▶ Task details
Could you copy every line of the data that contains the word "polar"?

▶ The records
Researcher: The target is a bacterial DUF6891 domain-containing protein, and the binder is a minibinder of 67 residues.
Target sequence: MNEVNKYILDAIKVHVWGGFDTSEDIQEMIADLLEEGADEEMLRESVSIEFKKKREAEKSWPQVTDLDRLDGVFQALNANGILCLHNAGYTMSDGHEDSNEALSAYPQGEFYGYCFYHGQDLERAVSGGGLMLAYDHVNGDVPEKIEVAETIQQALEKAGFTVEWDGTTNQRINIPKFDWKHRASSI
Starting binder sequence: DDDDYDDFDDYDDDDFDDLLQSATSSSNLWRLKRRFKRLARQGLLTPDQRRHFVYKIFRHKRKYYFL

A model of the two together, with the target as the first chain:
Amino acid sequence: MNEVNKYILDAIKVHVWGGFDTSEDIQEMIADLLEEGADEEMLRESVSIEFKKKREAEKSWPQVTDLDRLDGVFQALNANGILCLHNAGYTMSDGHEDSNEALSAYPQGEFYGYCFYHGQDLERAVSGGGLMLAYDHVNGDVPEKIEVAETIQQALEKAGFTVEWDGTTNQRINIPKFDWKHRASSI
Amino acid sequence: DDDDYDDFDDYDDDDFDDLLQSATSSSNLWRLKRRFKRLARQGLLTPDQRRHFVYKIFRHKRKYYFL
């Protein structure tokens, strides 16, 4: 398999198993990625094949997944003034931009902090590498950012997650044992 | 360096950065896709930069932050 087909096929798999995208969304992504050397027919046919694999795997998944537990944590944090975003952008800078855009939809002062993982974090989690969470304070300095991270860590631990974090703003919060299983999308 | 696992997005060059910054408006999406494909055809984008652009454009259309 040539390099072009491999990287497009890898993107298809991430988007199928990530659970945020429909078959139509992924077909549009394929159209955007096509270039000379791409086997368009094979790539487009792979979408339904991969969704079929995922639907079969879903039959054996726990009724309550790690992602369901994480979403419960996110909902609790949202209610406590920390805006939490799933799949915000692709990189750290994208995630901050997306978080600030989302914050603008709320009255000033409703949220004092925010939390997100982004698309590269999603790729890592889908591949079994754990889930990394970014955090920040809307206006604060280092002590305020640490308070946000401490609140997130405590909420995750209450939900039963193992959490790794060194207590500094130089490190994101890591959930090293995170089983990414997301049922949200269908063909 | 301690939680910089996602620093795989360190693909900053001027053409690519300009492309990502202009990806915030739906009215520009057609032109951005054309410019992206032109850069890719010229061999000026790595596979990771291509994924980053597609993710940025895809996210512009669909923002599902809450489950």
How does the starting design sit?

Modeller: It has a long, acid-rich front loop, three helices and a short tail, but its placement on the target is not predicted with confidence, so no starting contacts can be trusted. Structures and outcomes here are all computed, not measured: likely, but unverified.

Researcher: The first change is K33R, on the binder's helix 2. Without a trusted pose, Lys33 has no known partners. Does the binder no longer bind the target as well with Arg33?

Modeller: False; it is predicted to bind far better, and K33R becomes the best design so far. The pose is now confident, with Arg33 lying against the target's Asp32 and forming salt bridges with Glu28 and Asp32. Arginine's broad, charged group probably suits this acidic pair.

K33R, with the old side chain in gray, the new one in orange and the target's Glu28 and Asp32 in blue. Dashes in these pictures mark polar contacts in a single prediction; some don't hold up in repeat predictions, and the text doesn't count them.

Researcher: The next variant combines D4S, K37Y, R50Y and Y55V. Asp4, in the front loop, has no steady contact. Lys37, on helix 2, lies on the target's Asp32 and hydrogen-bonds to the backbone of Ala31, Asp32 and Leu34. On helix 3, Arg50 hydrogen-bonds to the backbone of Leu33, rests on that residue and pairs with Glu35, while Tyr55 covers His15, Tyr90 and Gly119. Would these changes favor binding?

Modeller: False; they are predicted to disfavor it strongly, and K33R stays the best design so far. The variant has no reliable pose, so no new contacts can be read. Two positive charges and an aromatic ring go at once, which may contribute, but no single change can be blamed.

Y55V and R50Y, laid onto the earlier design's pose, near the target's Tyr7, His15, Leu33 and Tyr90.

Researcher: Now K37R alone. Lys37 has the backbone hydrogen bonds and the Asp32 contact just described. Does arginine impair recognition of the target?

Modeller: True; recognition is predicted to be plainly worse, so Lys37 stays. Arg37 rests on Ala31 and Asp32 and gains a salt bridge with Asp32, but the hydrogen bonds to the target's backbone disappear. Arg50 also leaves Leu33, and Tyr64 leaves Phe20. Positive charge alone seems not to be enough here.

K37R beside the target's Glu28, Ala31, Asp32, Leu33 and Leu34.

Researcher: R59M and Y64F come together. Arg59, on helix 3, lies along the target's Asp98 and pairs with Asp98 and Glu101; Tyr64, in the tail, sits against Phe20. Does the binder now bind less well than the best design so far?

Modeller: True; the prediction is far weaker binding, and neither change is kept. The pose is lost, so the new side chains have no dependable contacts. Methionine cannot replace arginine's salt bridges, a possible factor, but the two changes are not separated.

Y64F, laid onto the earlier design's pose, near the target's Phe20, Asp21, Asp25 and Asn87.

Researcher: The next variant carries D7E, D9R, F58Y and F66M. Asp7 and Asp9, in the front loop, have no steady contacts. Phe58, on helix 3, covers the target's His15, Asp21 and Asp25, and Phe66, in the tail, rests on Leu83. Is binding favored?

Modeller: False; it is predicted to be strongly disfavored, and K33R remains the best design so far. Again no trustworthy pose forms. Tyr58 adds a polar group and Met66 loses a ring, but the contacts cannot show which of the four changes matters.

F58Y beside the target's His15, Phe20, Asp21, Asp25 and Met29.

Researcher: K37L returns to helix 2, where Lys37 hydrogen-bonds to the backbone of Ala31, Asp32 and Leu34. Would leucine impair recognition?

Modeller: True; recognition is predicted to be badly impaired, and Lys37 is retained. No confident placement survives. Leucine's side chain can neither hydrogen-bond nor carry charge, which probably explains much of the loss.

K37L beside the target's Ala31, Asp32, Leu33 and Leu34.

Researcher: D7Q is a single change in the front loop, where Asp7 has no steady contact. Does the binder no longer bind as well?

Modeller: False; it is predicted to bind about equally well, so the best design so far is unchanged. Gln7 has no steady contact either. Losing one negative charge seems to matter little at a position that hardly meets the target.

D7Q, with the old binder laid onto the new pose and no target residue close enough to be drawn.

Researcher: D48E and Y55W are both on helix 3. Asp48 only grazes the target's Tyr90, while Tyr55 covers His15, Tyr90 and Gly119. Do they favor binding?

▶ Written answer
K33R, with the old side chain in gray, the new one in orange and the target's Glu28 and Asp32 in blue. Dashes in these pictures mark polar contacts in a single prediction; some don't hold up in repeat predictions, and the text doesn't count them.
Modeller: False; it is predicted to be strongly disfavored, and K33R remains the best design so far. Again no trustworthy pose forms. Tyr58 adds a polar group and Met66 loses a ring, but the contacts cannot show which of the four changes matters.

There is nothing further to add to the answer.